All of those things that I mentioned -- the taxes, the infrastructure, the bureaucracy -- they're all fixable, but fixing them is politically difficult in the short term for a variety of reasons. To fix them you need a certain degree of political consensus, and marshaling that consensus is going to be difficult for a Temer government. It's possible, but very difficult.
Brazil's new finance minister, Henrique Meirelles, has plans for economic reform, including the country's generous pension system. This has long been an area of concern in Brazil. What sort of cuts can we expect?
We've seen very clearly in the United States how difficult that reform is. Everybody knows here in the United States that we have a problem with our Social Security system. Politicians have been talking about it for 20 or 30 years. Everybody knows what's needed to solve it, but no politician is willing to do it, because it's so politically explosive.
Will he be able to fundamentally address that big pension gap that Brazil has? I don't know. How much will he be able to do? I don't know. The problem is big. In fact, some economists say that the pension gap proportionally is much bigger in Brazil than in the United States, but the reasons are the same. People are living longer, and Brazil is also a place that has some incredibly indulgent standards on when people can retire, for example.
Does the crisis have ramifications for the country's ability to host the Olympic Games amid concerns about the Zika epidemic?
There was a lot of concern about Brazil prior to the World Cup in 2014, and a lot of bellyaching in the international media about all the problems that might occur. I know this because I was one of the bellyachers as a member of the foreign press based in Brazil.
As it turns out, everybody believed that the World Cup would be a disaster logistically, but the Brazilian soccer team would do well. It ended up being the opposite. The execution of the Cup went great -- 87 percent of foreign visitors said they wanted to come back to Brazil one day -- but Brazil lost 7-1 to Germany in the semi-final and it was a debacle.

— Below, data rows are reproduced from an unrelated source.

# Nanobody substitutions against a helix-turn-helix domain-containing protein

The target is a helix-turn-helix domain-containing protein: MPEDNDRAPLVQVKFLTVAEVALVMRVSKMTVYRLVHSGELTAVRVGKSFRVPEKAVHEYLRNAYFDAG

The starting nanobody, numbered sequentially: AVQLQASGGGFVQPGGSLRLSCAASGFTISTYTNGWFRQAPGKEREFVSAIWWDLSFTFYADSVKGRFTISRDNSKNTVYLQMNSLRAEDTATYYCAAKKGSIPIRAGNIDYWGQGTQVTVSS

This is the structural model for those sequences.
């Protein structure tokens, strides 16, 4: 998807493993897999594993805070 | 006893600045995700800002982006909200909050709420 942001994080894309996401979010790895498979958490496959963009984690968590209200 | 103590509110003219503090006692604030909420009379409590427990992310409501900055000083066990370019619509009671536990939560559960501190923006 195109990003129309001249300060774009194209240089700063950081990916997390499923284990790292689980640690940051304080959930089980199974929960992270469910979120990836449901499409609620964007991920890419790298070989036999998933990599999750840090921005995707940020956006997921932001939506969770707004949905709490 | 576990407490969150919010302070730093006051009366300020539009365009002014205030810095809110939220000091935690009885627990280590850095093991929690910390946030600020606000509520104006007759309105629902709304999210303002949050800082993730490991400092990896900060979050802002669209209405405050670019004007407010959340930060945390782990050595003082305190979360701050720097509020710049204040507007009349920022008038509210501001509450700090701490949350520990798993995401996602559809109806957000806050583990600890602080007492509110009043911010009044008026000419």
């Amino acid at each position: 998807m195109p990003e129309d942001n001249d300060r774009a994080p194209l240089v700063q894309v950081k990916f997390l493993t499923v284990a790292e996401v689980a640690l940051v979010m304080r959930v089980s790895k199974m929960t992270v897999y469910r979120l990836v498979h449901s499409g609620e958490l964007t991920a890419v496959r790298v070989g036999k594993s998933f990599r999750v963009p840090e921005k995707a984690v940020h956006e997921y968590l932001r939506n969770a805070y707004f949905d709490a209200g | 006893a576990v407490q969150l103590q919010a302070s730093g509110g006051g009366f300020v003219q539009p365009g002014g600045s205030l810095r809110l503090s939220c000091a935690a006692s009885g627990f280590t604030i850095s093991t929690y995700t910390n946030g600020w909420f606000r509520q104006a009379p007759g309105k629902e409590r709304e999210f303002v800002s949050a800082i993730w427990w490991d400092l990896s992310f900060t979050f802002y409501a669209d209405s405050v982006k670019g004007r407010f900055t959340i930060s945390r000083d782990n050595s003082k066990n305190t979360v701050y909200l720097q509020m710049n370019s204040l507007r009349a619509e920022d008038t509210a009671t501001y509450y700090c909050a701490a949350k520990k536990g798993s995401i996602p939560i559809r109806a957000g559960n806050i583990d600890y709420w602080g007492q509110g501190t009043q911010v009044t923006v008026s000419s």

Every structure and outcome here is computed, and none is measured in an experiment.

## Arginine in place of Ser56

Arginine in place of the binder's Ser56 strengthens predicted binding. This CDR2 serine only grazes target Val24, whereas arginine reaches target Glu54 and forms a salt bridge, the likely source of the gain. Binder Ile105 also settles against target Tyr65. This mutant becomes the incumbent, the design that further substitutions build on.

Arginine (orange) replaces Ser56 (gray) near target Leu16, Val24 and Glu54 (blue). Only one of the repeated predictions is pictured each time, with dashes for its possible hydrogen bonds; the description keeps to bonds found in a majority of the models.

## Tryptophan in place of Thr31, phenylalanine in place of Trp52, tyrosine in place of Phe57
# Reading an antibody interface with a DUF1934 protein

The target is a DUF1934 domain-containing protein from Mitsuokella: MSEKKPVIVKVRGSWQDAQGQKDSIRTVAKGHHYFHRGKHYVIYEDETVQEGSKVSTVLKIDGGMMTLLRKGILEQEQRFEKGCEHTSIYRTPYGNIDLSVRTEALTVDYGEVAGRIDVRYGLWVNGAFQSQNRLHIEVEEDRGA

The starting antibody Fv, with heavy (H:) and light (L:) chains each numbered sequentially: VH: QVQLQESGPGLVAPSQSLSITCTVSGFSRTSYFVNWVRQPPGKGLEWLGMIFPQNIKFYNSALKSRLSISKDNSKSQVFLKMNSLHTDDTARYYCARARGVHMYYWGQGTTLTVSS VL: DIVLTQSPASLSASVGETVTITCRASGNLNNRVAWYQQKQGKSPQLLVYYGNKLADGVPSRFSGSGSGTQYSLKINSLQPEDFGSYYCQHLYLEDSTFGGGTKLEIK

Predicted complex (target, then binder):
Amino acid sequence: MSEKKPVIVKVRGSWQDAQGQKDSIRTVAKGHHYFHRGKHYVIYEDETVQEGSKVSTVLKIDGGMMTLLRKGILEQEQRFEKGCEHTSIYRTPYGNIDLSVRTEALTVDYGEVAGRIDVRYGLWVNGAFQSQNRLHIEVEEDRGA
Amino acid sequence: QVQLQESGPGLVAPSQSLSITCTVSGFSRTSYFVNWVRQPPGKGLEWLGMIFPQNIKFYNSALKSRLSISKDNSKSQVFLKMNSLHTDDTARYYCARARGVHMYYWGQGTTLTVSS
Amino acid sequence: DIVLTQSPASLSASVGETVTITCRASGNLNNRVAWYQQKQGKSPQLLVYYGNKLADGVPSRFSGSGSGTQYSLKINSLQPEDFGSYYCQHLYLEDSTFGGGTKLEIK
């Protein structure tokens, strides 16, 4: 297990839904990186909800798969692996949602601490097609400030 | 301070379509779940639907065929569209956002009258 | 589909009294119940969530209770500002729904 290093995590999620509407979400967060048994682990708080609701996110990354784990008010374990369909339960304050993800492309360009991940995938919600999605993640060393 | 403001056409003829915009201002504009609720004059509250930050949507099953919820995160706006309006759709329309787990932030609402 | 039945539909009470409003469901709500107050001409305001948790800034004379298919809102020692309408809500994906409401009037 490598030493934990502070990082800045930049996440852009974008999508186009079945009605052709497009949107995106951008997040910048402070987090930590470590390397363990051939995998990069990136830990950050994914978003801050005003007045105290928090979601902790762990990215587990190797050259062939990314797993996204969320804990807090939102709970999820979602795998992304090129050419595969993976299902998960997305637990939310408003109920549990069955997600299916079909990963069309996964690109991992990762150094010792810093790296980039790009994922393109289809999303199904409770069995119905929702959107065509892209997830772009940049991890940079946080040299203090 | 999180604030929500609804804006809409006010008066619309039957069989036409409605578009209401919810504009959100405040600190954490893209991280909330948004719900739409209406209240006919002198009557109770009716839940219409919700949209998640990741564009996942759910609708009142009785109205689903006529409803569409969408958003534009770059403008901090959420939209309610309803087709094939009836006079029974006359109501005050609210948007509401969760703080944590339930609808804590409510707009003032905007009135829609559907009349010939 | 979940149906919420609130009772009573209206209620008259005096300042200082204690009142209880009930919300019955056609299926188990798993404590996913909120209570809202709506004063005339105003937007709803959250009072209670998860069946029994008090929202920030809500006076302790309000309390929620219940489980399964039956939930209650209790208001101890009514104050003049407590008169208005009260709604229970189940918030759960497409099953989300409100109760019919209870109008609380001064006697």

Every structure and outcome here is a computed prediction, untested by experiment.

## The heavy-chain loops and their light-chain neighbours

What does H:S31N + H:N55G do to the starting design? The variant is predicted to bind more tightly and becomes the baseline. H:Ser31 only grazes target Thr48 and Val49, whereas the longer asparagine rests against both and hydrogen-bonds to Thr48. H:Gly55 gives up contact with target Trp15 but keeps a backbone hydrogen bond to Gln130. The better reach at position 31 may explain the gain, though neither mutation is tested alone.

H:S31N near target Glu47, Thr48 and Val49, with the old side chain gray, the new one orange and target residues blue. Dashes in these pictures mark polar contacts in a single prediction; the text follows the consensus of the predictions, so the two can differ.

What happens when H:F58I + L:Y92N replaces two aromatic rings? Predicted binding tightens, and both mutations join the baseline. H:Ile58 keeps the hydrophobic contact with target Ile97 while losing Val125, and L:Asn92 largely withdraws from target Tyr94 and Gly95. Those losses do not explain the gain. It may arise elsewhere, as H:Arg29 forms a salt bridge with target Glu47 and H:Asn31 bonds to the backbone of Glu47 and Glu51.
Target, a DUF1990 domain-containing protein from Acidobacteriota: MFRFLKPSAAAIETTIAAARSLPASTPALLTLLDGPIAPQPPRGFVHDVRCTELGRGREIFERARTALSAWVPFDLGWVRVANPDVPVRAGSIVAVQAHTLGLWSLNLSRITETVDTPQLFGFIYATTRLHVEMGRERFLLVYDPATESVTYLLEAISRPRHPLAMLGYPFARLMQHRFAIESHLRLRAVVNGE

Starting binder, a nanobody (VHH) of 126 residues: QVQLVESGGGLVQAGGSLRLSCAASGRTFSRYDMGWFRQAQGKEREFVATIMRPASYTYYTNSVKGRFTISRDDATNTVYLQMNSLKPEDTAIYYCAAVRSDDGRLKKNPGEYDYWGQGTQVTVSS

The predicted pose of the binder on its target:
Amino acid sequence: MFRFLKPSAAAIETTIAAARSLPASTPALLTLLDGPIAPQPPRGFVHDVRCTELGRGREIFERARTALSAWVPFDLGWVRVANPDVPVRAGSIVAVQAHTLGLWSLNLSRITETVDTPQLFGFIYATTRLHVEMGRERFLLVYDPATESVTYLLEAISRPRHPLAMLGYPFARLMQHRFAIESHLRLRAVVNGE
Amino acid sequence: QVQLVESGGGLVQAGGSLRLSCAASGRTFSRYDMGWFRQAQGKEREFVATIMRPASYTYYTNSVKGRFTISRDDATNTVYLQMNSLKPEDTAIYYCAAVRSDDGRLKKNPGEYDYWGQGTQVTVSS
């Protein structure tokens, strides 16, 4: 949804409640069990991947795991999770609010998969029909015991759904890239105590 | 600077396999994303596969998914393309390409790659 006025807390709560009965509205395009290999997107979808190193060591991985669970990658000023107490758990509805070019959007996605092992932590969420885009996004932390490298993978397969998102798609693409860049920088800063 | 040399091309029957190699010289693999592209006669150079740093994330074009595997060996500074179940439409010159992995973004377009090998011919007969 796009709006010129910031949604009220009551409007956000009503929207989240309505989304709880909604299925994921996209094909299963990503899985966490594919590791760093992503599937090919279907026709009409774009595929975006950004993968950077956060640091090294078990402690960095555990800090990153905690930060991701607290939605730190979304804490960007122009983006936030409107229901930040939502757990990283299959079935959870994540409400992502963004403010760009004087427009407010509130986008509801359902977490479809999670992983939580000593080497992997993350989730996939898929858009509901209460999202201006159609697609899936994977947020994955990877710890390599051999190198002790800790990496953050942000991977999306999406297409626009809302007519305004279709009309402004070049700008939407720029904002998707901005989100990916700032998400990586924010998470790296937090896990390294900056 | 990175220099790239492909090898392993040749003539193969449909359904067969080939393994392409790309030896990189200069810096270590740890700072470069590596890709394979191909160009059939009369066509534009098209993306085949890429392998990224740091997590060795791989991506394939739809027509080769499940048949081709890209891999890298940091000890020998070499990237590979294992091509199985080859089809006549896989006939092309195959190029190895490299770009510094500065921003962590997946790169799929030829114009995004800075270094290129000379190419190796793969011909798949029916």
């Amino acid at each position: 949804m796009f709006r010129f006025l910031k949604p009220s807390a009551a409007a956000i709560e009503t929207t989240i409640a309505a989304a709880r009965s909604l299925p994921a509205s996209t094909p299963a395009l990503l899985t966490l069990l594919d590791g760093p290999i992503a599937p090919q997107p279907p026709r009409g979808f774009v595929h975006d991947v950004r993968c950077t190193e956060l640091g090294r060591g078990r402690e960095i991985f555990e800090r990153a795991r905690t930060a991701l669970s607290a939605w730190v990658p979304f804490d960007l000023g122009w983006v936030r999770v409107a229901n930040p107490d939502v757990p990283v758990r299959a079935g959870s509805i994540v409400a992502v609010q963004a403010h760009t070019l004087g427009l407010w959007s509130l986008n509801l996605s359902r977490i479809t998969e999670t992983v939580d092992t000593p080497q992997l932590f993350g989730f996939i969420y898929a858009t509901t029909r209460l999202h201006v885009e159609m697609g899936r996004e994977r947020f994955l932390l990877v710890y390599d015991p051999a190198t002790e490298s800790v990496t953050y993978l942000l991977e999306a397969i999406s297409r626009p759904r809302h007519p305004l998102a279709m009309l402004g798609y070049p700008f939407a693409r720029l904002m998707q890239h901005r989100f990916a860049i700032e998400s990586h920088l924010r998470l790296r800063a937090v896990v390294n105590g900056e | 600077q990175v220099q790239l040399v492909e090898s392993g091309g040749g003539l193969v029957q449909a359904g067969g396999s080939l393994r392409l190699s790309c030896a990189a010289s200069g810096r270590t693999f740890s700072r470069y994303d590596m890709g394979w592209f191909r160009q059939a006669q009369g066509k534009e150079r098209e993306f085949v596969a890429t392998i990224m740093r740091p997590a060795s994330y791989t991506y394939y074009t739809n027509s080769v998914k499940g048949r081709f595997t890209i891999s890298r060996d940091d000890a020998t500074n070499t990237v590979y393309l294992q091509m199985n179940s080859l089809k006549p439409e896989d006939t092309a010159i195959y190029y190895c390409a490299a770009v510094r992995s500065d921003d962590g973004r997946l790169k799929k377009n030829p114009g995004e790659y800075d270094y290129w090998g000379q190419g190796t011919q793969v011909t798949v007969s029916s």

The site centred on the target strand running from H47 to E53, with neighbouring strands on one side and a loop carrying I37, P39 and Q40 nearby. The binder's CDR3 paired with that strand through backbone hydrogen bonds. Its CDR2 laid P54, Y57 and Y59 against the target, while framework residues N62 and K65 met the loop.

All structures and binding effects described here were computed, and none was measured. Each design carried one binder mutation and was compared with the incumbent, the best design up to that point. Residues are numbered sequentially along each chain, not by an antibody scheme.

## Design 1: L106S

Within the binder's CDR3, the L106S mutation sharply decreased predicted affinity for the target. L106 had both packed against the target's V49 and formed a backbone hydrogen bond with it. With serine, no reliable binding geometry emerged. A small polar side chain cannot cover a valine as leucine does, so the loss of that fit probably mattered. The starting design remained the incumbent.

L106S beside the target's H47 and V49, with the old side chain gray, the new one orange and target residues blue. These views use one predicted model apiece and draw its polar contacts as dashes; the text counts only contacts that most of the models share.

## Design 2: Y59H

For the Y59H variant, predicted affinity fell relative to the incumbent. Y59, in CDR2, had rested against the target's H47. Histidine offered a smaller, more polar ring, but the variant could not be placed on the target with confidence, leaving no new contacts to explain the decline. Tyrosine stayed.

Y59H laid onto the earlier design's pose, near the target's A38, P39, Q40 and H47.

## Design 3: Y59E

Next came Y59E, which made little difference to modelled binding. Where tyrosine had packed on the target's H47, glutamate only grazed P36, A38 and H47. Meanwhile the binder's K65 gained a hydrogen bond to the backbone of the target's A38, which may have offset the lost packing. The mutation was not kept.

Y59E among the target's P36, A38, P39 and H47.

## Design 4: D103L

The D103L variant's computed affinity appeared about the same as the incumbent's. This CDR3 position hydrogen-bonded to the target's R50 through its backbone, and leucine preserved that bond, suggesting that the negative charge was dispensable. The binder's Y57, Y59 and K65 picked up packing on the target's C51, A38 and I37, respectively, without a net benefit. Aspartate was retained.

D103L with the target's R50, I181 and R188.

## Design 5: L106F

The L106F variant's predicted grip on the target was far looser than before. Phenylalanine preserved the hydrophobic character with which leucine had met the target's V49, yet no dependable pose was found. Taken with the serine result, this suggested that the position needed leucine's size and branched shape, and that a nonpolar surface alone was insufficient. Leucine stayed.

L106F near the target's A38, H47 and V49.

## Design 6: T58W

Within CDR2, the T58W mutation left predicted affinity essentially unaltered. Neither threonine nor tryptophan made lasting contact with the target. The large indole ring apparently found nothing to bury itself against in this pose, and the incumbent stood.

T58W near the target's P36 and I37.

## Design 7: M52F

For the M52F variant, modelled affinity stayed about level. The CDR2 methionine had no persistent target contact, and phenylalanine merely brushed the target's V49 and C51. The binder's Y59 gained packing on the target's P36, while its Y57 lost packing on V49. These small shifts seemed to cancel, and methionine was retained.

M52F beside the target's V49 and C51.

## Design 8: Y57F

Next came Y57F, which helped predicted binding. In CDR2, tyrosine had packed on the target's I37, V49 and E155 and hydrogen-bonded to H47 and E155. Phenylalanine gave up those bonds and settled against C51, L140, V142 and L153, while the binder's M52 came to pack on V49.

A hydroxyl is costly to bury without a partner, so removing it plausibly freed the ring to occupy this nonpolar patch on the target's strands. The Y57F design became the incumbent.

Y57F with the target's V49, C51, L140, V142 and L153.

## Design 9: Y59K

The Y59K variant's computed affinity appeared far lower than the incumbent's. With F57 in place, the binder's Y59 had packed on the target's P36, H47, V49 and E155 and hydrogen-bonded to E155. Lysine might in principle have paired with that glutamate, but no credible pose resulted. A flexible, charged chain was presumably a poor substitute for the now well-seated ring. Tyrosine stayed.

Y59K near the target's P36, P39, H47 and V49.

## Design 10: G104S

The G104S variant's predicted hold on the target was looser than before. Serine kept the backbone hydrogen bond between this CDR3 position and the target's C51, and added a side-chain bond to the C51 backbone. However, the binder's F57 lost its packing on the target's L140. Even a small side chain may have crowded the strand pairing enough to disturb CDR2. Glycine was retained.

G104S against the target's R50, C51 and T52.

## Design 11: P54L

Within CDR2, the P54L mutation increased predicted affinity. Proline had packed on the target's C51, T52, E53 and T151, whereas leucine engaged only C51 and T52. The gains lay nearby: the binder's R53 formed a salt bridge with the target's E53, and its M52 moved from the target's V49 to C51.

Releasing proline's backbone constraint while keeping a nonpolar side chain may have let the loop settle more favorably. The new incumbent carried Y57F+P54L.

I've tried to be cautious this time around about the risks to the Olympics. Brazil and Rio de Janeiro in particular do a really good job hosting parties. They have a deluge of visitors, both local and foreign, every year for New Year's and then for Carnival. I think they'll be fine, but it's worth being concerned about a government that has many issues on its plate.
It's valid to worry about them taking the eye off the ball in terms of security in particular. Brazil's a country with 60,000 homicides a year, there's the Zika epidemic that you mentioned, but I think that visitors will go to the Olympics and have a really good time.
The impeachment of Rousseff has laid bare major political and social divisions in Brazil. What would it take to unify the country?
I think to speak of unification right now, in a classical sense, is probably unrealistic. I think it's true in the United States, too. Sometimes when times are tough, you're going to have healthy debate, especially within a democracy. I don't see a Temer government being able to get 85 to 90 percent of the country on its side.
There are too many difficult things to be done, and I think the last few years have just been too contentious. I believe the debate instead will be focused on getting enough consensus in Congress and from society to do the things that can start healing the economy and ensure that important pillars of Brazil's democracy, such as the investigation of the Petrobras corruption scandal, remain in place.
If the Temer government can begin to fix the economy and show that justice will still be done and that democratic institutions are working, I think that will begin the process of politically healing the country.
This interview has been edited and condensed for clarity.